*** Opening Extracted records ***
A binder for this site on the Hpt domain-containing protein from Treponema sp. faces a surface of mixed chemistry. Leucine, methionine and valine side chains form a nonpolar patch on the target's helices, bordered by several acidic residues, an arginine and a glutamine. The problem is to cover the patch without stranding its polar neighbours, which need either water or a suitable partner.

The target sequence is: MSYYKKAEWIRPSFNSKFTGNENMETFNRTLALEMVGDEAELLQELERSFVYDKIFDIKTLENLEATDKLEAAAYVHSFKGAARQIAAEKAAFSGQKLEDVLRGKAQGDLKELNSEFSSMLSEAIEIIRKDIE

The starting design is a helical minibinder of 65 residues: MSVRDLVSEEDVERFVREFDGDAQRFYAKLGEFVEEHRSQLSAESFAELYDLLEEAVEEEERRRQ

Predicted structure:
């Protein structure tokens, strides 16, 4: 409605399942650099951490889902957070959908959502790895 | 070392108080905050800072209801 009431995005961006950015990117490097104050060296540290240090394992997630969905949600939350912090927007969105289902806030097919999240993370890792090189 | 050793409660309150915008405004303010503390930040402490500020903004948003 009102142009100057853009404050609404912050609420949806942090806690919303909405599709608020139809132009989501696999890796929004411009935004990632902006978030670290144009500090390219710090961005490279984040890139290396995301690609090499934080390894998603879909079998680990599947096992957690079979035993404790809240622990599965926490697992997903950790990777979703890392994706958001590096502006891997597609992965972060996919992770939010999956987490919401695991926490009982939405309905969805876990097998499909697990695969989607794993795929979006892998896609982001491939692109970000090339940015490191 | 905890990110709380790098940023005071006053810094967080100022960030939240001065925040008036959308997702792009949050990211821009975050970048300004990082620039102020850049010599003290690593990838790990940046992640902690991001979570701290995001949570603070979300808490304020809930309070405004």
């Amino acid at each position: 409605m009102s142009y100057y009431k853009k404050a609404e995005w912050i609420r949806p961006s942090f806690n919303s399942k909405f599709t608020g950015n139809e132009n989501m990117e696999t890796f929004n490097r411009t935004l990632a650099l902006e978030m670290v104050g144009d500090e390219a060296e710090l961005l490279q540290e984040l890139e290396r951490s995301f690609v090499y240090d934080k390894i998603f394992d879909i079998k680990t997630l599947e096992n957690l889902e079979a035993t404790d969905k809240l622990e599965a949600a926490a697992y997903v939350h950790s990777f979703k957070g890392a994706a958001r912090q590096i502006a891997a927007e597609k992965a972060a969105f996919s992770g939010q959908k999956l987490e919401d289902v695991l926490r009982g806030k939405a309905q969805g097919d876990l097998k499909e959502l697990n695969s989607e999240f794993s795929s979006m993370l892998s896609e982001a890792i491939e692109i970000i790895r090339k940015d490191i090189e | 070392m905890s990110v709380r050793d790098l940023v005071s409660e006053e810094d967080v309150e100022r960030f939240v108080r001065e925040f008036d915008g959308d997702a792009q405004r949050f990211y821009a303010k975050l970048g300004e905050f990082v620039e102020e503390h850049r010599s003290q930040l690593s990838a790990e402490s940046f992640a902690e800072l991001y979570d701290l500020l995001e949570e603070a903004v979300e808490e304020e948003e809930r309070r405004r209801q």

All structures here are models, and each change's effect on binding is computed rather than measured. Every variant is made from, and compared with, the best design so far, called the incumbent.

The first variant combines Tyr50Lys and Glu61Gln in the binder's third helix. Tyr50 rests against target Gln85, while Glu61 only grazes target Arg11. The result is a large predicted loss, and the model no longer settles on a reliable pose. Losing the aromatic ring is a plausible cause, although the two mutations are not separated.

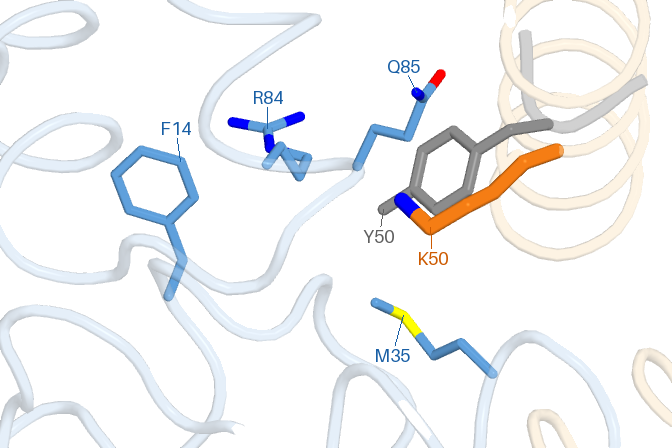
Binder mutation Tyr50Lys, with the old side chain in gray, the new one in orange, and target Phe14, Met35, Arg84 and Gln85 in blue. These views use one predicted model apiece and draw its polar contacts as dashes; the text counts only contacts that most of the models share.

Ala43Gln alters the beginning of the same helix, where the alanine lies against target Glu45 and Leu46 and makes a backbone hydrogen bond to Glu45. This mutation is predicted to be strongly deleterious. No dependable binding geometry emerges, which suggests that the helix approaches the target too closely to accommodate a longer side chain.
*** Closing Extracted records ***
An acceptable answer holds exactly the lines from the one with "The first variant" through the end of the entries above, both ends kept, and no pictures at all.

Exercise response>
The first variant combines Tyr50Lys and Glu61Gln in the binder's third helix. Tyr50 rests against target Gln85, while Glu61 only grazes target Arg11. The result is a large predicted loss, and the model no longer settles on a reliable pose. Losing the aromatic ring is a plausible cause, although the two mutations are not separated.

Binder mutation Tyr50Lys, with the old side chain in gray, the new one in orange, and target Phe14, Met35, Arg84 and Gln85 in blue. These views use one predicted model apiece and draw its polar contacts as dashes; the text counts only contacts that most of the models share.

Ala43Gln alters the beginning of the same helix, where the alanine lies against target Glu45 and Leu46 and makes a backbone hydrogen bond to Glu45. This mutation is predicted to be strongly deleterious. No dependable binding geometry emerges, which suggests that the helix approaches the target too closely to accommodate a longer side chain.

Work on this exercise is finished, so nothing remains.